## WHAT IS REQUIRED
Begin at the top of the following data. Copy each line exactly until you have copied the line containing "Structure prediction before".

(Stored items from a collection)
*** Block opens ***
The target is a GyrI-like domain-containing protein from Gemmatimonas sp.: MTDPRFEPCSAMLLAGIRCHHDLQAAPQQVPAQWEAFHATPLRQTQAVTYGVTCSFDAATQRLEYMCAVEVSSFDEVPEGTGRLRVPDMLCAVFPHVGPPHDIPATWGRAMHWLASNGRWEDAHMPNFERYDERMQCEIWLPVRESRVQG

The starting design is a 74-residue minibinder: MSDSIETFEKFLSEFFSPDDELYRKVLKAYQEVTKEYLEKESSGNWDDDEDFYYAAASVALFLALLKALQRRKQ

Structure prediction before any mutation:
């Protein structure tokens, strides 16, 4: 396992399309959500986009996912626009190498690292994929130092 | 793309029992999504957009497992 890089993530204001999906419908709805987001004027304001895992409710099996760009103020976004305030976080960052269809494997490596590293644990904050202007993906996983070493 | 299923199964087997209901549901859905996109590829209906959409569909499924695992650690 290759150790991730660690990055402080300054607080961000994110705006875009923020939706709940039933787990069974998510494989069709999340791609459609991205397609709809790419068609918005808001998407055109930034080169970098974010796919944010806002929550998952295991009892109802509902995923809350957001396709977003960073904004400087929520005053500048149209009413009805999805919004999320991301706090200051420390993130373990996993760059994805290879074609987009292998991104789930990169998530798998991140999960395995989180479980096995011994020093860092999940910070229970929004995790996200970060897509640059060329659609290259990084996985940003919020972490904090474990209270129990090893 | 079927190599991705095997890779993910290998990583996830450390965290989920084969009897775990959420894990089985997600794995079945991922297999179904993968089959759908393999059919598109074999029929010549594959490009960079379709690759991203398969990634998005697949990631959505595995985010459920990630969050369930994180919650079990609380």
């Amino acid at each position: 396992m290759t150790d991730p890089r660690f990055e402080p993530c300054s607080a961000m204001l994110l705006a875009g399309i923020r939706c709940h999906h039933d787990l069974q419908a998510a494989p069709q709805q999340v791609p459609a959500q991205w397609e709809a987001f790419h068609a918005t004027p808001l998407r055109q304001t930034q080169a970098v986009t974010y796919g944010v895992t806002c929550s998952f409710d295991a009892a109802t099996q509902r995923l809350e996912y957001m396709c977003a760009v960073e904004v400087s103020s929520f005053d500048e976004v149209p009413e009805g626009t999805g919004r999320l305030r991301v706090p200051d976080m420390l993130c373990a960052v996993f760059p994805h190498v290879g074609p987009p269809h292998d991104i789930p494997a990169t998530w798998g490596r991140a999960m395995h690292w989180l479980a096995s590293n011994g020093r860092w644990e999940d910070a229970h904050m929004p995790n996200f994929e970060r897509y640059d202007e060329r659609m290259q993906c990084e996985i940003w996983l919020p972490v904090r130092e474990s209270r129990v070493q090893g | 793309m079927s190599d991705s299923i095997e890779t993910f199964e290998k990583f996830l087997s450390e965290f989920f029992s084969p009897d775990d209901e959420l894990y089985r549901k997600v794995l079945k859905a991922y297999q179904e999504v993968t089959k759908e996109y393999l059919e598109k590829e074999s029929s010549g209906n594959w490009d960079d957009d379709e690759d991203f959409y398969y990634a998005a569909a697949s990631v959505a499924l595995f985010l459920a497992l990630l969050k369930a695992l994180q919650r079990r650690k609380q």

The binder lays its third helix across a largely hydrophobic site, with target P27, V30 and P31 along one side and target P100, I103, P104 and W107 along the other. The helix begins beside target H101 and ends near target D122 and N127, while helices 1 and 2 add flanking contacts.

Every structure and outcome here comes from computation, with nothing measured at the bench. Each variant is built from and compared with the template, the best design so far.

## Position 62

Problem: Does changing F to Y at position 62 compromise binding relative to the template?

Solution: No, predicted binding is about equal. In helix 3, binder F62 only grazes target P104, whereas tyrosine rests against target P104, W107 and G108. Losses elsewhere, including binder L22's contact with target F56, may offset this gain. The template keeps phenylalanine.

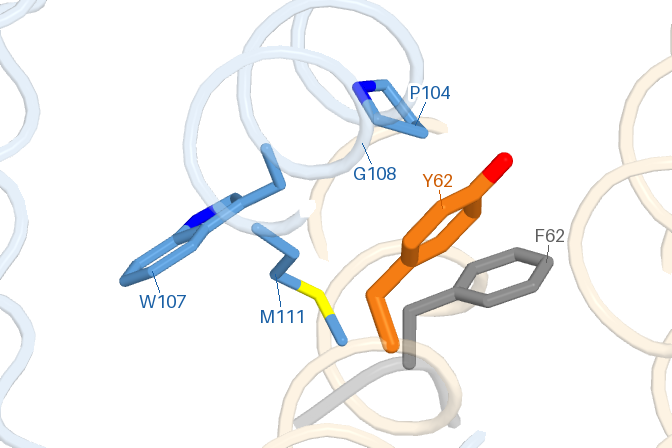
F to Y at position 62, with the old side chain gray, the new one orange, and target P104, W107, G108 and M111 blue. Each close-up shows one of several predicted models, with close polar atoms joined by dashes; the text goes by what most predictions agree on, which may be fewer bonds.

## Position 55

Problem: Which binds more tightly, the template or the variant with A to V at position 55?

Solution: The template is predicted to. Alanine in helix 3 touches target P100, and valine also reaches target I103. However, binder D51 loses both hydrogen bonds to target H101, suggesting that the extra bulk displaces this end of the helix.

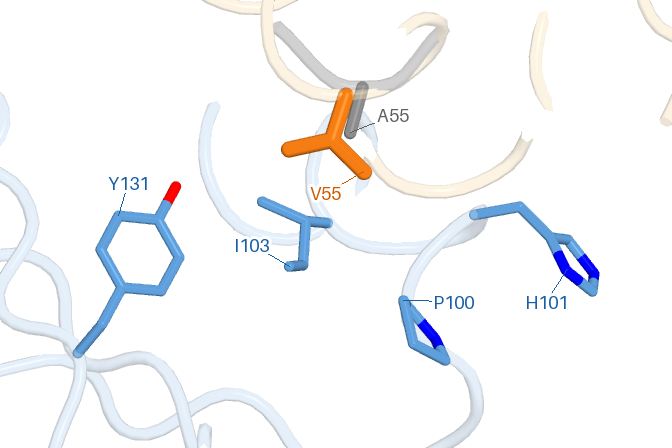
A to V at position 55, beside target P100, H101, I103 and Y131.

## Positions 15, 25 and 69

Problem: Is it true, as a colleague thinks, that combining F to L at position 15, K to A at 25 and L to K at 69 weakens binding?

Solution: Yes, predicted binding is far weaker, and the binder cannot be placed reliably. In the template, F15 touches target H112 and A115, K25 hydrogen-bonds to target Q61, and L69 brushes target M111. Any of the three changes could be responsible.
*** Block closes ***
## SOLUTION TO THIS EXERCISE
The target is a GyrI-like domain-containing protein from Gemmatimonas sp.: MTDPRFEPCSAMLLAGIRCHHDLQAAPQQVPAQWEAFHATPLRQTQAVTYGVTCSFDAATQRLEYMCAVEVSSFDEVPEGTGRLRVPDMLCAVFPHVGPPHDIPATWGRAMHWLASNGRWEDAHMPNFERYDERMQCEIWLPVRESRVQG

The starting design is a 74-residue minibinder: MSDSIETFEKFLSEFFSPDDELYRKVLKAYQEVTKEYLEKESSGNWDDDEDFYYAAASVALFLALLKALQRRKQ

Structure prediction before any mutation:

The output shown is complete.